The dawn of the Internet age was thought to make the continuation of hard dictatorship in China impossible. People would get access to new sources of information, and they would have new ways of communicating, staying in touch with each other, forming networks and the like.

But it has not worked out like that. Chinese people do have access to the internet and to social media, and are avid users, but the Internet has NOT become a force of political opening up. Rather, it has been turned into a new instrument of political control.

One elementary explanation is that the Chinese Internet is available but not good. It is for the most part excruciatingly slow and it is hard going to use it. It is probably kept slow deliberately.

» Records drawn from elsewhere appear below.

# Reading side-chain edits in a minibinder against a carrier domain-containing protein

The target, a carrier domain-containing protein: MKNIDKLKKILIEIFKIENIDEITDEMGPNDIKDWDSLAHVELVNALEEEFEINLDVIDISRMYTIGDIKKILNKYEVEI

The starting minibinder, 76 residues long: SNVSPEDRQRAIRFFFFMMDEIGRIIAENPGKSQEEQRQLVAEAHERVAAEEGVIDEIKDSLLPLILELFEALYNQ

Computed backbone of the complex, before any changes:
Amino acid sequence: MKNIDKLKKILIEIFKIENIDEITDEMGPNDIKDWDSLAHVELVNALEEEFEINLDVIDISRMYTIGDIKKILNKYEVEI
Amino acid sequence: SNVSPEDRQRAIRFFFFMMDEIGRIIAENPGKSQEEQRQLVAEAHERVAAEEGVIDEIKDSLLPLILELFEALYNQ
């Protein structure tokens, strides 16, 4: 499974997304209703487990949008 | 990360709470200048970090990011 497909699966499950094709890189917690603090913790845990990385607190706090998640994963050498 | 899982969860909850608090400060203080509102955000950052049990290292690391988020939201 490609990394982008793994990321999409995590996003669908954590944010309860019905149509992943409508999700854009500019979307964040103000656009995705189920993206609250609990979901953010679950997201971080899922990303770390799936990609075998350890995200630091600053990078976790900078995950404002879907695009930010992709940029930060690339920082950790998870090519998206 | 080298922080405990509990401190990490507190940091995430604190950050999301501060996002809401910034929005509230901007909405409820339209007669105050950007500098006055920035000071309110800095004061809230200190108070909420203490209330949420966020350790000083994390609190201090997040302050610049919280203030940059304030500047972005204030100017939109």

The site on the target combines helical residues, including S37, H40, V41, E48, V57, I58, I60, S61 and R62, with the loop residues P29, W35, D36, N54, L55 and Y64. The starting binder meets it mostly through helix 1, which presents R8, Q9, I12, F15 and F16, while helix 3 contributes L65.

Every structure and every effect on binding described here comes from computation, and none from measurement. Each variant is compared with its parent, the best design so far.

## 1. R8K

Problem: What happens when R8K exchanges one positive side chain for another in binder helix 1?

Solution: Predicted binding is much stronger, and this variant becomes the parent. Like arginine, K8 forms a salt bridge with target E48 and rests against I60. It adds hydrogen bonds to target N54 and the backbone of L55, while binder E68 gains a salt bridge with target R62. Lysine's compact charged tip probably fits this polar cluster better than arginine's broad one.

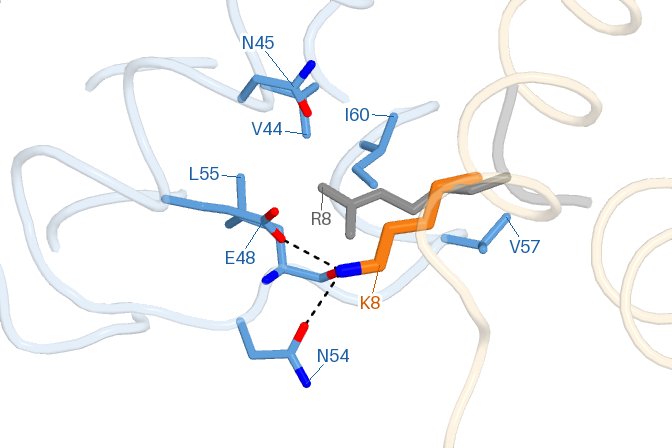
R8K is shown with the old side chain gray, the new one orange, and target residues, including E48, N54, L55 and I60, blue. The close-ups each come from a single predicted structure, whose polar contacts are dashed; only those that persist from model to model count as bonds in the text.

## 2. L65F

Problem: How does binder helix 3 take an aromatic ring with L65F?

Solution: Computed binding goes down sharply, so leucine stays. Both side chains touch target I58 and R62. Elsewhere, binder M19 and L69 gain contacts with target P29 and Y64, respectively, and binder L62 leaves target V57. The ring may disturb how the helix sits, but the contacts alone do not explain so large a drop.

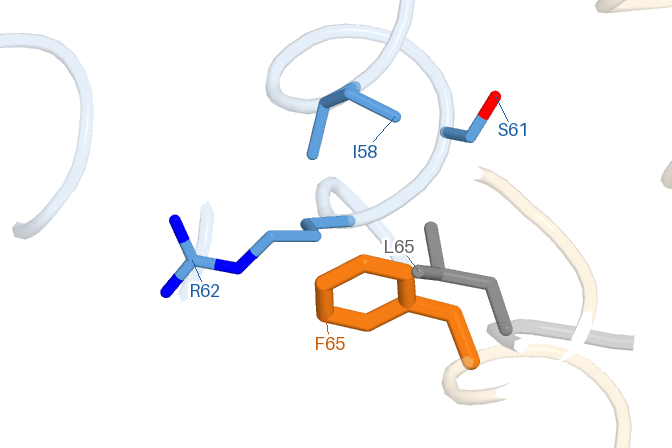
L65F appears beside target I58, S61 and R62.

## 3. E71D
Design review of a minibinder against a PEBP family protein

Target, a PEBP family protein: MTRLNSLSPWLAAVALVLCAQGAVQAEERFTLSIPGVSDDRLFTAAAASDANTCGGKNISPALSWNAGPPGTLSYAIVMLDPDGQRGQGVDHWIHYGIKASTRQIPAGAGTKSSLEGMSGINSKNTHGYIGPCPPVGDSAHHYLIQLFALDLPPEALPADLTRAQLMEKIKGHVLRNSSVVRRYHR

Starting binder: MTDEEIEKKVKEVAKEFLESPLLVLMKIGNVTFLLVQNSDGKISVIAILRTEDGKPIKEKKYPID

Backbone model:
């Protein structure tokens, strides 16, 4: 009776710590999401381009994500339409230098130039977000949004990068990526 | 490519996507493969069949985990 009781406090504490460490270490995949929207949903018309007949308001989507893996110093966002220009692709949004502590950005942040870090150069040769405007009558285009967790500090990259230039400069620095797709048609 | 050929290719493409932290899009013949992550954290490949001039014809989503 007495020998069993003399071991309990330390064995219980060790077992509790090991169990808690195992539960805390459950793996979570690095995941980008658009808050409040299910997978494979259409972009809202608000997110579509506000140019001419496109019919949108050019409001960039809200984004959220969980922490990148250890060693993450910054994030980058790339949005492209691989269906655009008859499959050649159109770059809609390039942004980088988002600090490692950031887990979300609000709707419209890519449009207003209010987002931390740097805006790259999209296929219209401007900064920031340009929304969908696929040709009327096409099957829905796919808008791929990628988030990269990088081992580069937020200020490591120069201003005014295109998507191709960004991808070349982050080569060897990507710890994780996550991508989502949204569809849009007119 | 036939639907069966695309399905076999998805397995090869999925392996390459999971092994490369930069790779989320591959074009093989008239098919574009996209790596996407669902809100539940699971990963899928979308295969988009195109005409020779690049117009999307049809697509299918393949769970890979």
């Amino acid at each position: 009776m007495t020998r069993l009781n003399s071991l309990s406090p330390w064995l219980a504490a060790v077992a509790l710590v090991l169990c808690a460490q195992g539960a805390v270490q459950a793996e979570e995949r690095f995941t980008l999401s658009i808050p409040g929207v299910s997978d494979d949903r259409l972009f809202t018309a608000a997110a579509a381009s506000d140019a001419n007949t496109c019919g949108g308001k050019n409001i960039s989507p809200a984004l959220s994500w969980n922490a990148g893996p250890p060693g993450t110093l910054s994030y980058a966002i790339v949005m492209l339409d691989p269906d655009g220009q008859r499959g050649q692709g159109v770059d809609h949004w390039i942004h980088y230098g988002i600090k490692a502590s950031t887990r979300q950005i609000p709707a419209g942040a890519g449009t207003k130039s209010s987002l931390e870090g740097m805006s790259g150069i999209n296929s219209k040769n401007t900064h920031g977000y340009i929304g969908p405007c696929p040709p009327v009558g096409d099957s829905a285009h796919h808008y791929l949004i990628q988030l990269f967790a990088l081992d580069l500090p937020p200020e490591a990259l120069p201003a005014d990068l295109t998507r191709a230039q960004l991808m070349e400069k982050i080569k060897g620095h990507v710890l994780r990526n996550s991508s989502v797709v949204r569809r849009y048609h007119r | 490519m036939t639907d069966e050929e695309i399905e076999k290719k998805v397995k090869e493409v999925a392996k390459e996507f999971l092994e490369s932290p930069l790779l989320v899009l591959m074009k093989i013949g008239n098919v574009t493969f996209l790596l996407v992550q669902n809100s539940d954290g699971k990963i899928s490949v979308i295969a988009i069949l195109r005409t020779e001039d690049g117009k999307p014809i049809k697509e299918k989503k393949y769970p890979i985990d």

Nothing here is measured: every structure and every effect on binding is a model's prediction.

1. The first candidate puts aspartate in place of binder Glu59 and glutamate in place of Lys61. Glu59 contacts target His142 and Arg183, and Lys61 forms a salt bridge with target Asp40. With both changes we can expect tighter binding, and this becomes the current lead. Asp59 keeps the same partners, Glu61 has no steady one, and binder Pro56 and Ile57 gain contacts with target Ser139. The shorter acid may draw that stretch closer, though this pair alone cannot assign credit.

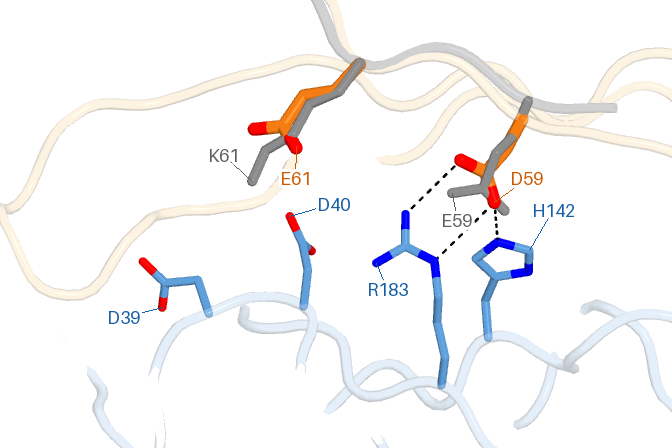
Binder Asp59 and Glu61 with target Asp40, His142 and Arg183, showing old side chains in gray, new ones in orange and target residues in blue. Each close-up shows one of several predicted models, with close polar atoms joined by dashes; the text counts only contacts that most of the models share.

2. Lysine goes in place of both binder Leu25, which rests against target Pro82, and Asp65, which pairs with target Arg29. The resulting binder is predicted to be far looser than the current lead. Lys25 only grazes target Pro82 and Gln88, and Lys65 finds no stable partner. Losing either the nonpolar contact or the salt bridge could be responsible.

But more basically, the explanation is that the Chinese experience has demonstrated something entirely unexpected: it IS possible to put the Internet under political control from above. It is NOT an uncontrollable instrument.

This is done in China in three ways:

  • The Great Firewall is designed to deny access to the Internet to certain forms of information. This is done by keywords that either shut out messages with certain words or alert guardians to such messages so that they can delete them.
  • The state has an army of at least 2 million “Internet opinion analysts” who keep track of the information that is posted on the Internet and whose job it is to delete unwanted postings. The number of 2 million is obviously an estimate, but is for example more than the number of soldiers in the People’s Liberation Army. This works remarkably well. The Chinese Internet is by and large free from unwanted information, and what does slip through the net is by and large prevented from spreading broadly.
  • The state also has an army of freelancers, perhaps overlapping with the army of “analysts”, whose job it is to put postings on the Internet and social media under the guise of being private citizens. These freelancers are paid by the piece of posting, generally about 50 cents a go. It has been estimated that about 500 million posts a year are of this kind. These posts do not necessarily praise the leaders and the state, the operation is not that primitive, but have the purpose of diverting attention from “bad” to “good” news. Much of what looks like exchange between citizens is in fact dialogue orchestrated from above.

The Chinese state is confounding expectations. It was thought that the new middle class would demand freedom, but has instead been turned into a pillar of support for the state. It was thought  that the Internet would become a source of power from below, but it has instead been turned into a new instrument of control from above. There has never been a more effective and adaptive dictatorship than the Chinese one.

The denial of free and open Internet exchange in China is costly. Is for example shuts Chinese scientists and entrepreneurs off from the international market of information. This is one reason the Chinese economy is lagging in innovation. But that does not matter: the state’s priority is control at whatever price is necessary.